独占春冷笑了笑,“是啊,奴也不解,对周思仪前仆后继的那些乐妓,可都是疯魔了?”
“裴与求已然受不了治水的辛苦走了,听你这一说,周思仪也不过是个五陵中狂荡薄情男儿,我倒要看看他能撑到几时!”
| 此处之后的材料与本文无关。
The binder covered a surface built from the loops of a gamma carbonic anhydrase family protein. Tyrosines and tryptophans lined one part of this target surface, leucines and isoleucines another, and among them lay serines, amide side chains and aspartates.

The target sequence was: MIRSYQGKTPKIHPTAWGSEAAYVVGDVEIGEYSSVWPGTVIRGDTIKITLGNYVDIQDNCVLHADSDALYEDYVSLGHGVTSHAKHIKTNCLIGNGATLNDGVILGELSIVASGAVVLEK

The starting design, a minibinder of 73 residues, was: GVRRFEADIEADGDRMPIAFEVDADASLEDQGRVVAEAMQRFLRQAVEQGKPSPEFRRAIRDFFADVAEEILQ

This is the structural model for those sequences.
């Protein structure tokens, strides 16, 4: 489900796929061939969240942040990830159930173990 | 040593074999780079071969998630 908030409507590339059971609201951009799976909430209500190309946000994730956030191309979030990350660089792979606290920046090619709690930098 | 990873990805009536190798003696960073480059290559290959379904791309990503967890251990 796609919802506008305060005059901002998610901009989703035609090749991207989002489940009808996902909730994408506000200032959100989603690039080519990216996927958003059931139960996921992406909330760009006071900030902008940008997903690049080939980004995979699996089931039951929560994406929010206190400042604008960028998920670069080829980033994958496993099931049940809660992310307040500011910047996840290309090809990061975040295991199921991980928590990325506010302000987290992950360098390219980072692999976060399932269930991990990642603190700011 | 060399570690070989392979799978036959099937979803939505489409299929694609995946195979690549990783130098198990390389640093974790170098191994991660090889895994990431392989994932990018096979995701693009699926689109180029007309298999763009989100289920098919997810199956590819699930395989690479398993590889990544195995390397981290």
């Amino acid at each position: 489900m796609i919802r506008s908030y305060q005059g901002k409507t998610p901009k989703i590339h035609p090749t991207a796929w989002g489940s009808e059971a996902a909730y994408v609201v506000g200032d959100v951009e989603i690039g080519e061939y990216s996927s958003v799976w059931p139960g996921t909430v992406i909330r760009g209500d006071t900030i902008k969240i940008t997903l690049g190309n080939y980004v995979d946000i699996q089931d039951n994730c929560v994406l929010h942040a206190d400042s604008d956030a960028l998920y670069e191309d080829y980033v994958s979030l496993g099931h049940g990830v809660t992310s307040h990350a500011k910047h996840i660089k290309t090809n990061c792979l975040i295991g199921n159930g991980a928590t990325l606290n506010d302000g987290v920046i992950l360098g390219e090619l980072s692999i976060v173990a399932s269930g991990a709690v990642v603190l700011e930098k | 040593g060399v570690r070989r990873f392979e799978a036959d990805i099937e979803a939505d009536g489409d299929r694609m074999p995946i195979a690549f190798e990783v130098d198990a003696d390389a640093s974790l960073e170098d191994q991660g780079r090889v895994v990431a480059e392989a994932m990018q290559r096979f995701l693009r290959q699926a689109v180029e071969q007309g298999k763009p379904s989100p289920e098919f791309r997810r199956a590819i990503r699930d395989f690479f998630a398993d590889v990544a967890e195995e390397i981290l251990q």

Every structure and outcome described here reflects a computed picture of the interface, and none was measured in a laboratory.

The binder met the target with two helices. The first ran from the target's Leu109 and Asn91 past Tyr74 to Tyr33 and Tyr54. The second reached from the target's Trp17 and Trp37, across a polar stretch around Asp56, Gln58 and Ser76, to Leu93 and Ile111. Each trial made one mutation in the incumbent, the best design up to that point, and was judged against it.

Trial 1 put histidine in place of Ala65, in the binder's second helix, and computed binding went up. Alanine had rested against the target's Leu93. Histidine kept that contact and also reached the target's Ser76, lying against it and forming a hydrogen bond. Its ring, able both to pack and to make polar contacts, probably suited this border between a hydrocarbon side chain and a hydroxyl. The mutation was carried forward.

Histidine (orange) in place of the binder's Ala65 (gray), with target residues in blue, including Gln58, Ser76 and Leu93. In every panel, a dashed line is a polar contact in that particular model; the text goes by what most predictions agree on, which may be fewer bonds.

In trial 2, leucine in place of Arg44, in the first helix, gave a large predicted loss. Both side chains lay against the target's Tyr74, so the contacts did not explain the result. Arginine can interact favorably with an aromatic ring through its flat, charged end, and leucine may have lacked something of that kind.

马宏远捏着独占春的下巴,将独占春的面庞瞧了个仔细,“春儿,我需要你帮我。”
——
周思仪昨夜与裴与求假意在那破旧小院中大吵一架,待天刚刚放亮,他便骑快马走了。
周思仪略略向李羡羽、云浓二人解释一二这洛县的情形,便要带人去洛澜河处勘察。
李羡羽一晚上滴水未进,早晨也只喝了半碗清粥,早就饿得前身贴后背,她将脸紧贴着那桌案道,“裴与求自己去城里过好日子了,怎么不将我也带走啊!”